The article graphically reveals the keen diplomatic and political struggle around the Danubian problem, which developed into an important international issue since the middle of the 19th century. In the new historical conditions which arose after World War II, the Western Powers' imperialist plans to re-establish their privileges in the Danubian basin ignominiously failed, and the claims put forward by American imperialism - the new aspirant to controlling power over the Danube - were resolutely rebuffed. The adoption in 1948 of a new Convention regulating international navigation on the river contributed to an effective solution of the Danubian problem on democratic principles.
L. V. MILOV. Certain Aspects of the Primary Accumulation and Genesis of Capitalism in Russia
The article examines a number of controversial questions concerning the nature of the process of the so-called primary accumulation and genesis of capitalism in Russia. The author polemizes with a number of historians who maintain that elements of primary accumulation could already be observed in Russia as early as the 16th-17th centuries. He also comes out against an oversimplified approach which finds expression in the tendency to regard any manifestation of wage labour as an element of capitalist relations.

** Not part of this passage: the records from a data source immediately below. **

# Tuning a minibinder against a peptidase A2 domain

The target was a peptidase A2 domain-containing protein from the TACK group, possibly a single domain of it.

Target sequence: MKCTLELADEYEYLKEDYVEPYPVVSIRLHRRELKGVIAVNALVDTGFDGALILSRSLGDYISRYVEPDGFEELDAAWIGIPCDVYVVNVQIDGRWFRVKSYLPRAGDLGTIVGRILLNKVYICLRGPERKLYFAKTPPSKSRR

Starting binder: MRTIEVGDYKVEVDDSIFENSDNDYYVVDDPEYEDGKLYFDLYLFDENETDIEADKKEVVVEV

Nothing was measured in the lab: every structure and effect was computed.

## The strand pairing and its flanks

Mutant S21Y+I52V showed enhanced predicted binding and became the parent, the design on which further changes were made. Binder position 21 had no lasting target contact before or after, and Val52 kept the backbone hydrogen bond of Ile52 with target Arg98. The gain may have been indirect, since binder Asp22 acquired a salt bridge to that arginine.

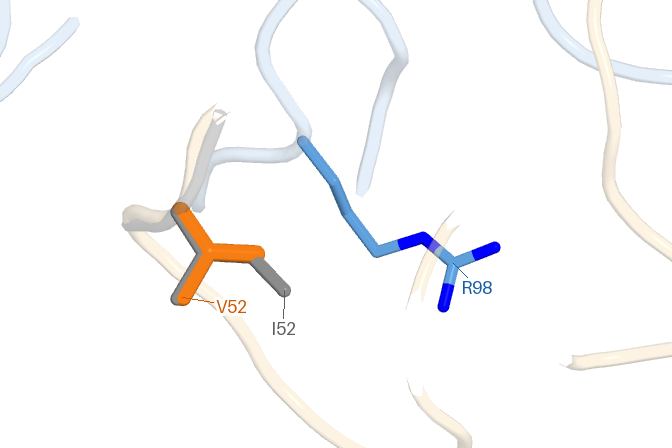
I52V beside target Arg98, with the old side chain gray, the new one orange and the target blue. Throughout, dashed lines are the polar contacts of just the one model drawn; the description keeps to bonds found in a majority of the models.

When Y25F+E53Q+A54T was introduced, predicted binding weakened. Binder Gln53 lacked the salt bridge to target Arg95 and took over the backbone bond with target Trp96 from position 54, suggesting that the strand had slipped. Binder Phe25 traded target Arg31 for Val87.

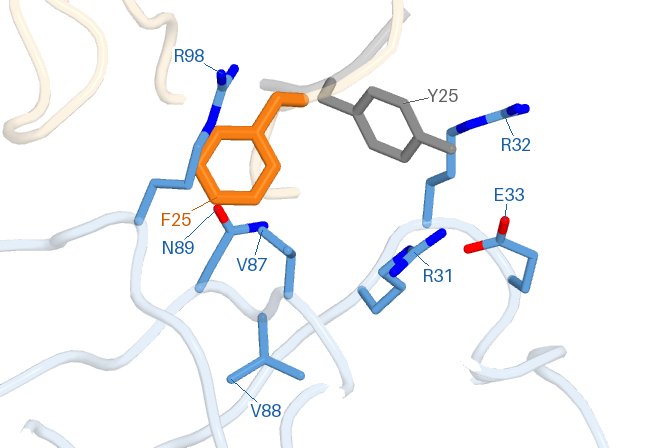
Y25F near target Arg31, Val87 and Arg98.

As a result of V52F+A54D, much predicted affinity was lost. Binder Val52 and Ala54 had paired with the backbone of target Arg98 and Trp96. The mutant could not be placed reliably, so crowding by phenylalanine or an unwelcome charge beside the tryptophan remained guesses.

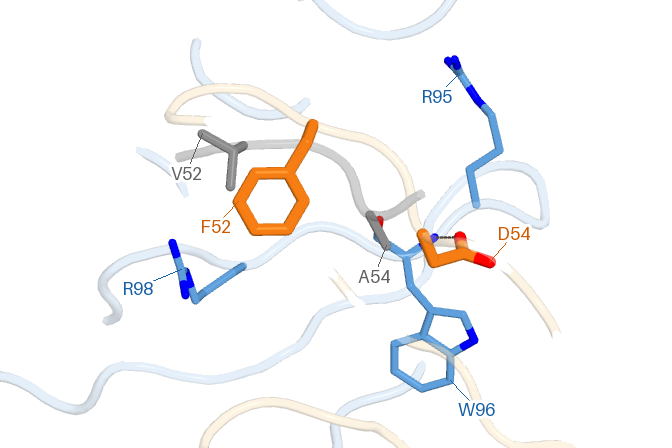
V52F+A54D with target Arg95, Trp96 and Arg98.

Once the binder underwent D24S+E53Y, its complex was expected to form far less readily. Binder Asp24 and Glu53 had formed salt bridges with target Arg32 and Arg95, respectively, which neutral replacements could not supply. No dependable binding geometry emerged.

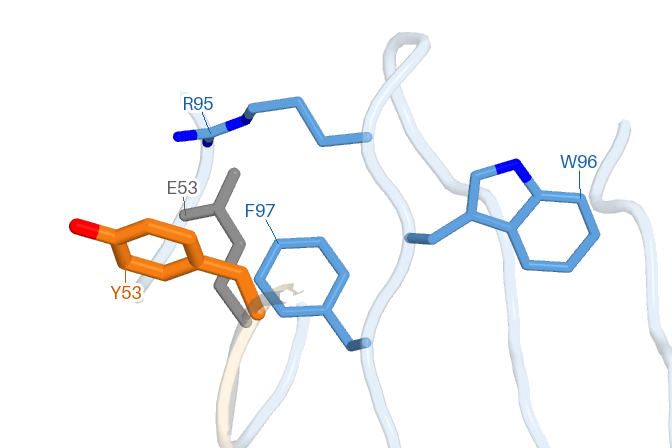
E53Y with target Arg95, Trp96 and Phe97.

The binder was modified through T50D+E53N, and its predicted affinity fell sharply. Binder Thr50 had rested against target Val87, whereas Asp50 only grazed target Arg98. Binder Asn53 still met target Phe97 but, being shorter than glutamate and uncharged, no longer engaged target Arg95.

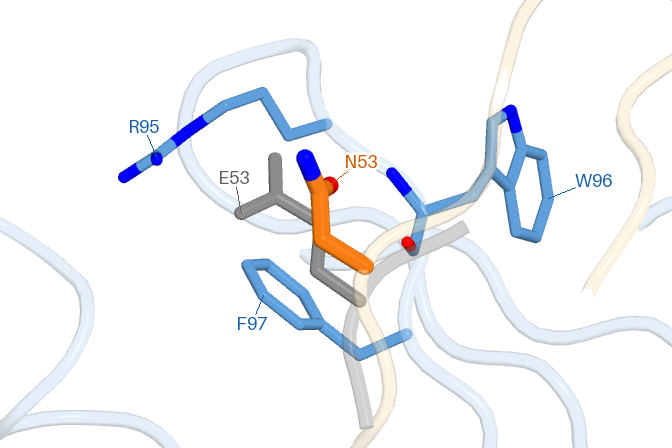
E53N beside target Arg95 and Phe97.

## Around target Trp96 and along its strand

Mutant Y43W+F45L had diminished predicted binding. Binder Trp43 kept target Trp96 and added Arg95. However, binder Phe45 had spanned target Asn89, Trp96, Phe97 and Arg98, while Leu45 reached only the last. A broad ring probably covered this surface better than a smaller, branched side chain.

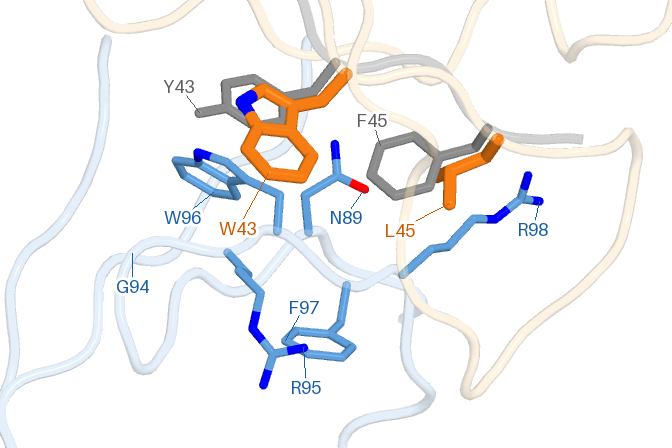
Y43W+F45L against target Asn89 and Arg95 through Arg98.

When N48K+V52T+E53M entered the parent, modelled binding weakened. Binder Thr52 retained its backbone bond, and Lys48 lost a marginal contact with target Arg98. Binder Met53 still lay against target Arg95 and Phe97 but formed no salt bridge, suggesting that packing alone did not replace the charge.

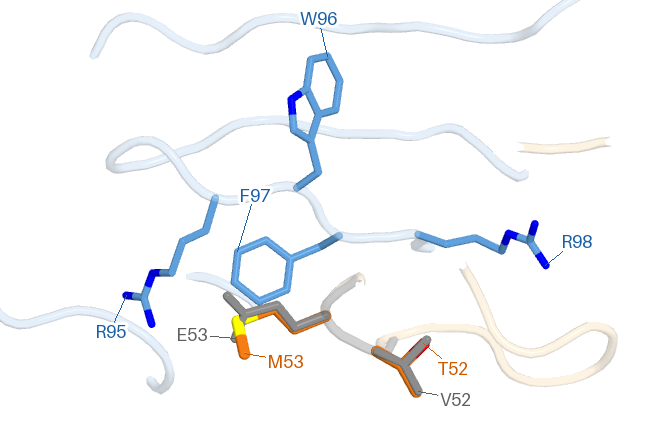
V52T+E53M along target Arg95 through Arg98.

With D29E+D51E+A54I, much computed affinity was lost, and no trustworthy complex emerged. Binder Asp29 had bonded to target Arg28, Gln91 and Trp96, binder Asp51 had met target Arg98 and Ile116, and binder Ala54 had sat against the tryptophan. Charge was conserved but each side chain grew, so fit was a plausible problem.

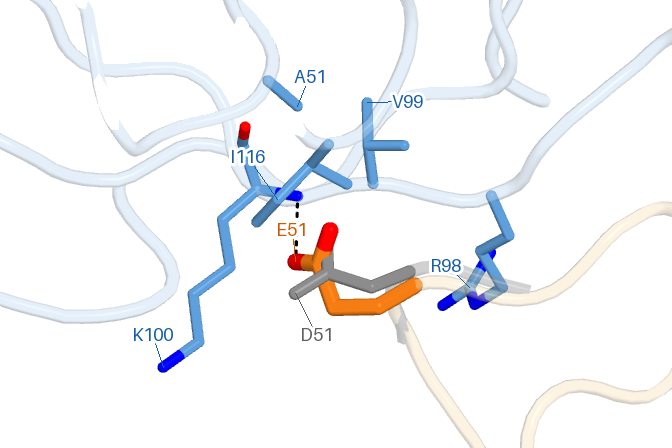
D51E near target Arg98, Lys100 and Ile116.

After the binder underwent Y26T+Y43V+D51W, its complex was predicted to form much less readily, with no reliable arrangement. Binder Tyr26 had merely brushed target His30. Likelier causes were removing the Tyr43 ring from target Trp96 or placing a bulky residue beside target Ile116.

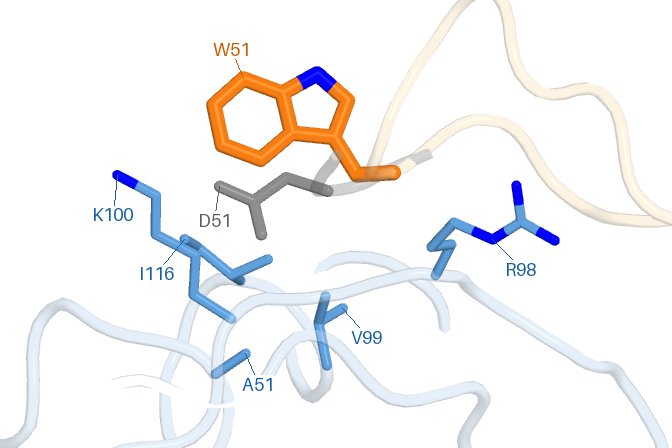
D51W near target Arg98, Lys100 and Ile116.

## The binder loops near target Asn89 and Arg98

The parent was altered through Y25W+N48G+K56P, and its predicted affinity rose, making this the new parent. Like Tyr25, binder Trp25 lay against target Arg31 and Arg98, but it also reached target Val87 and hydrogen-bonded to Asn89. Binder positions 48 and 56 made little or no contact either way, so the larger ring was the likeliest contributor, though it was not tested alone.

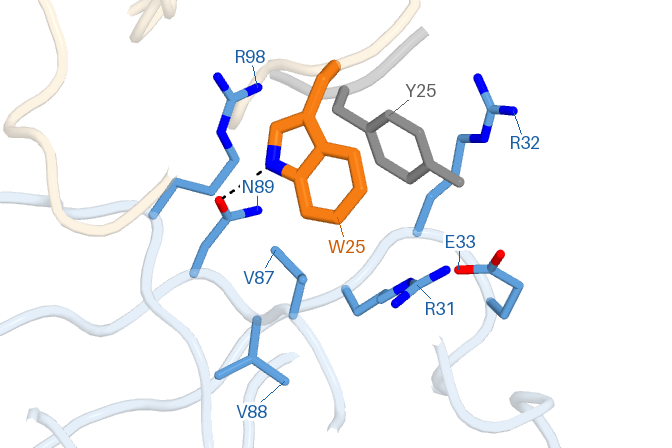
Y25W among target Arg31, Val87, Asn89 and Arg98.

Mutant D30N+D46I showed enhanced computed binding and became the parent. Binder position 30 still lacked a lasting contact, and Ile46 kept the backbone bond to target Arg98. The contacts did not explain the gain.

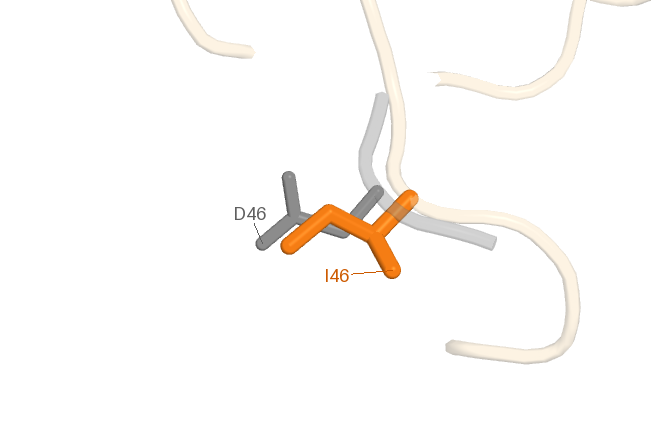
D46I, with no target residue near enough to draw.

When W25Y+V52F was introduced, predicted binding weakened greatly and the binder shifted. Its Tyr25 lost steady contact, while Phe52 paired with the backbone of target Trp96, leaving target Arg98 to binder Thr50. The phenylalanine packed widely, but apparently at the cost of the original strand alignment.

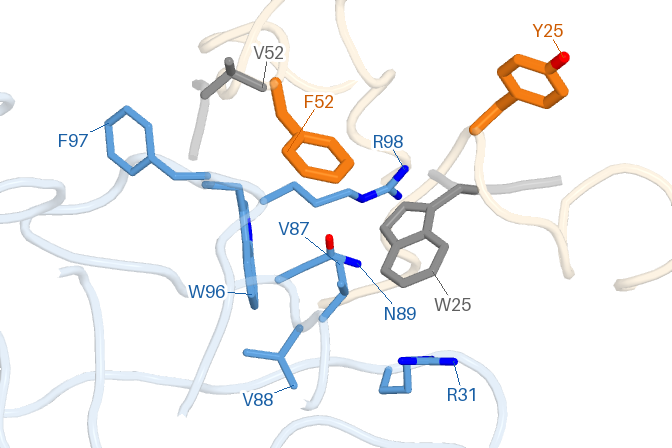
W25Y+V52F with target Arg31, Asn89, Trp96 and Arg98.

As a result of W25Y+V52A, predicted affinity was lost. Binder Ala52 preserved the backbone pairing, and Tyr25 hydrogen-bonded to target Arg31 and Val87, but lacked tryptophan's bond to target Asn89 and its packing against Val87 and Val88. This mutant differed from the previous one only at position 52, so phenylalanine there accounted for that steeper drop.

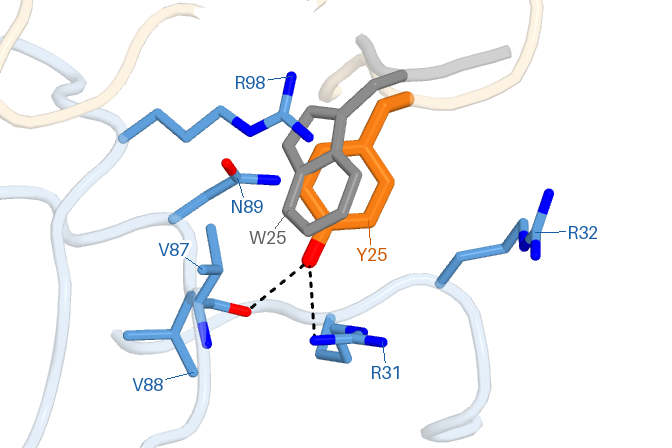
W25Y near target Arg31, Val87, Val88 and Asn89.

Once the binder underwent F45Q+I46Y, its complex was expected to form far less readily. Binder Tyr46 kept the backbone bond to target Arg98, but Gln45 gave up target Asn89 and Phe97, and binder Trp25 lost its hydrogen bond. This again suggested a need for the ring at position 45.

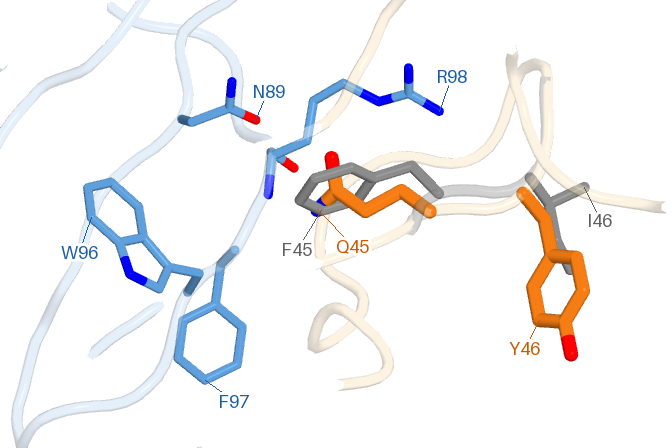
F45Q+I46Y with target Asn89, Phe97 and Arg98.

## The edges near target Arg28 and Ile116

The author subscribes to the view of those historians who maintain that prior to the abolition of serfdom the process of primary accumulation in Russia did not reach the stage of a leading historical process, as was the case in England. The period, which might be called the era of primary accumulation in Russia apparently, relates to the first decades following the abolition of serfdom, while the early manifestations of capitalist relations were merely historically balanced with elements of primary accumulation. The author believes that, unlike in England, the process of primary accumulation in Russia, as in most other European countries, was not carried to its logical conclusion.